Some swept aside a few Capitol Police outside the main entrance. Others broke windows to enter. They roamed the halls and ransacked offices.
After Vice President Mike Pence adjourned the joint Congressional session, a few people were able to break into the Senate chamber. Armed security personnel stood, guns drawn, behind the doors of the House chamber.
There were sounds of gunfire. One Trump supporter was killed when she was shot in the chest by Capitol Police as a group tried to break through a barricaded door. Three people died from “medical emergencies”.
washington DC police said pipe bombs were recovered outside the offices of the Democratic National Committee and the Republican National Committee. Police also found a cooler with a long gun and Molotov cocktail in a vehicle on the Capitol grounds.
There were 52 arrests.

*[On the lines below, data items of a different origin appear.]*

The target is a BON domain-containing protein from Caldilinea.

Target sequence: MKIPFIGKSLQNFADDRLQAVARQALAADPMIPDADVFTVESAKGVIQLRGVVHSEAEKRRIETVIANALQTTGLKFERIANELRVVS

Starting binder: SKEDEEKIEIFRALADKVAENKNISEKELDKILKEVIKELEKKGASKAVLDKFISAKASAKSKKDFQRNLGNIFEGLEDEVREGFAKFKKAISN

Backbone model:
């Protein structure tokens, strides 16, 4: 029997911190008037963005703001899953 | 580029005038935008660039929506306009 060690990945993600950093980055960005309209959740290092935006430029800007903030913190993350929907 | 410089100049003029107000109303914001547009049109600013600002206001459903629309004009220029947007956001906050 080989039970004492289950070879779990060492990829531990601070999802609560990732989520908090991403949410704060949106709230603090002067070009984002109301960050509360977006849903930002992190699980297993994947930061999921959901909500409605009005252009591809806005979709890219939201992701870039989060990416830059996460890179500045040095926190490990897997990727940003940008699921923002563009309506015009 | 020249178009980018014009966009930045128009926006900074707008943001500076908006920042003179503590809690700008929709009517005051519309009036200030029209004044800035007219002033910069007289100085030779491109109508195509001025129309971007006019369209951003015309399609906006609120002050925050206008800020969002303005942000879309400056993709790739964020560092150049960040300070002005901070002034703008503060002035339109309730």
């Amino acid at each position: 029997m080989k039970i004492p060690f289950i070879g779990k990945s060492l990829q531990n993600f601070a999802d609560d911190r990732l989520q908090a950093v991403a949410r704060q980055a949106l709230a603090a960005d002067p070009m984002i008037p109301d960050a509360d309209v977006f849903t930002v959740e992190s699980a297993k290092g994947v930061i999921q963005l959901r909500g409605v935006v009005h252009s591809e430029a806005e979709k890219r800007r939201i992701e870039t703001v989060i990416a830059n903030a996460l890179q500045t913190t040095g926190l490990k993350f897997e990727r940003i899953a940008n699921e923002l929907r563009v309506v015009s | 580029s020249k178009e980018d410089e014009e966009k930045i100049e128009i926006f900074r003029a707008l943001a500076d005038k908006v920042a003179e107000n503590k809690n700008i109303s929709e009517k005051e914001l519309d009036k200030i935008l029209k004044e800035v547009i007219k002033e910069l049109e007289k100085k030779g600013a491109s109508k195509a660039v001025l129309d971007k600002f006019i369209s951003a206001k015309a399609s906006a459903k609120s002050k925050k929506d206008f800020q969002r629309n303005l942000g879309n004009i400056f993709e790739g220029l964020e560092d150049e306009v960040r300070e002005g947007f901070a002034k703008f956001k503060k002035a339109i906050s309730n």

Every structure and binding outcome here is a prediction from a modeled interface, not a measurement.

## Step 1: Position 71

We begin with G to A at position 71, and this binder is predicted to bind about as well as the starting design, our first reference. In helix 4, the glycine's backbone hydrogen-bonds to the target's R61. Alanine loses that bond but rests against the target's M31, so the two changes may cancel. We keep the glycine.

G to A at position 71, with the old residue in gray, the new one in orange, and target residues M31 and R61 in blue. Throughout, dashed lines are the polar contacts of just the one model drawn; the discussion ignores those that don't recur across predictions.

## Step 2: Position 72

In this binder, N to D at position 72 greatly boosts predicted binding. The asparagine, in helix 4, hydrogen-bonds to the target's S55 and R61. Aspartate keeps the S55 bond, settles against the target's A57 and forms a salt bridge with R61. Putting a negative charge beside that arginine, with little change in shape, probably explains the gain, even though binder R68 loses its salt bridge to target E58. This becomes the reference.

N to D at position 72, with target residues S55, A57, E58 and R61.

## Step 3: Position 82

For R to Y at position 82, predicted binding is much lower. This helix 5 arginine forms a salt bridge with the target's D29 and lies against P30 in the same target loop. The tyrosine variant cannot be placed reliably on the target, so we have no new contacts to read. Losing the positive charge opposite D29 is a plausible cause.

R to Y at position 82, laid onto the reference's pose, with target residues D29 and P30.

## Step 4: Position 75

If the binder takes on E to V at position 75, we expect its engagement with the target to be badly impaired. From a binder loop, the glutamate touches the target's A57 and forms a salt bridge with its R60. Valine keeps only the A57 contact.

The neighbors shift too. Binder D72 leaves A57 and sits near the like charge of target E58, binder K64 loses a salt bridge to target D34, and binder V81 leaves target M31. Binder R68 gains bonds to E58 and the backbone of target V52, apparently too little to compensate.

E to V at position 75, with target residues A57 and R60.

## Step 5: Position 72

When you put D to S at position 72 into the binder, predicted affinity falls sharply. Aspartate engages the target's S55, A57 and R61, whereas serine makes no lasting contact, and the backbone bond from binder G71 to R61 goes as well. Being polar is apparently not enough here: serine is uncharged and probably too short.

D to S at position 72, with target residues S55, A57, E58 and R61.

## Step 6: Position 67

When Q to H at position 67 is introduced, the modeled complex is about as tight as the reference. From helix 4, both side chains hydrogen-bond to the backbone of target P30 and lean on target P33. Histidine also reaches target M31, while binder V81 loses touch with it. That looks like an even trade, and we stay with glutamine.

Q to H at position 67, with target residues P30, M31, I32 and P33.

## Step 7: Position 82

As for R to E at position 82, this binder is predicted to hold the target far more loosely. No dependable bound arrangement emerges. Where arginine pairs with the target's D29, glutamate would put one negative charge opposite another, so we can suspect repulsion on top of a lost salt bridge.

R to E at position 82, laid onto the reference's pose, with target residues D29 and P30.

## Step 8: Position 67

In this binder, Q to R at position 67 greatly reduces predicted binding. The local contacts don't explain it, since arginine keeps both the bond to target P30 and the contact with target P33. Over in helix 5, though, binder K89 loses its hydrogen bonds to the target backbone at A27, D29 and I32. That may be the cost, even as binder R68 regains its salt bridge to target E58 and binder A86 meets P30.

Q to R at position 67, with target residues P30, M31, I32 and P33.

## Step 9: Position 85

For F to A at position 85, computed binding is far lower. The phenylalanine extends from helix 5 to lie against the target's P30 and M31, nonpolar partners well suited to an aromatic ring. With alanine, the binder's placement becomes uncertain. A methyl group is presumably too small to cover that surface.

Washington Mayor Muriel Bowser ordered a 6 pm-6 am curfew.
Despite Trump’s incitement and the subsequent violence, 122 of 211 House Republicans continued to support his refusal of President-elect Biden. Six of the GOP’s 50 Senators, including 2016 Presidential candidate Ted Cruz, pursued the effort.
Twelve Senators, including Cruz and Sen. Josh Hawley, and more than 140 GOP Representatives had said they would object to certification of Biden’s 306-232 Electoral College triumph.
Objections interrupted the process, forcing recesses separate debates for Senators and Representatives. The joint session is ongoing at 2 a.m.
Biden: “Assault on Liberty”
Speaking soon after the invasion of the Capitol, President-elect Biden denounced “an assault on the citadel of liberty”, noting that Trump had stoked his supporters with lies and disinformation about the November election.
Biden forcefully depicted “a dark moment” in US history, appealed for calm, and held Trump accountable:
At their best, the words of a president can inspire. At their worst, they can incite.
This is not dissent. It’s disorder. It’s chaos. It borders on sedition and it must end now.
In contrast, Donald Trump embraced the attack. In a recorded video issued after Biden’s statement, he called on his supporters to “go home”. But he continued, “We love you. You’re very special people.”
Both Twitter and Facebook removed Trump’s video. For the first time, the platforms locked Trump’s account, and Twitter — which has previously flagged Trump’s tweets for disinformation — deleted some of them entirely.
To storm the Capitol. To smash windows, occupy offices. The floor of the United States Senate, rummaging through desks. On the Capitol, on the House of Representatives, threatening the safety of duly elected officials. It’s not protest. It’s insurrection….
The work of the moment and the work of the next four years must be the restoration of democracy, of decency, honor, respect, the rule of law….
We must step up.
Soon after Biden spoke, Democratic control of the Senate for the next two years was confirmed.
In two run-off elections in Georgia, Democrats Raphael Warnock and Jon Ossoff defeated incumbent Sens. Kelly Loeffler and David Perdue respectively.
The new Senate is 50-50, with incoming Vice President Kamala Harris as the deciding vote.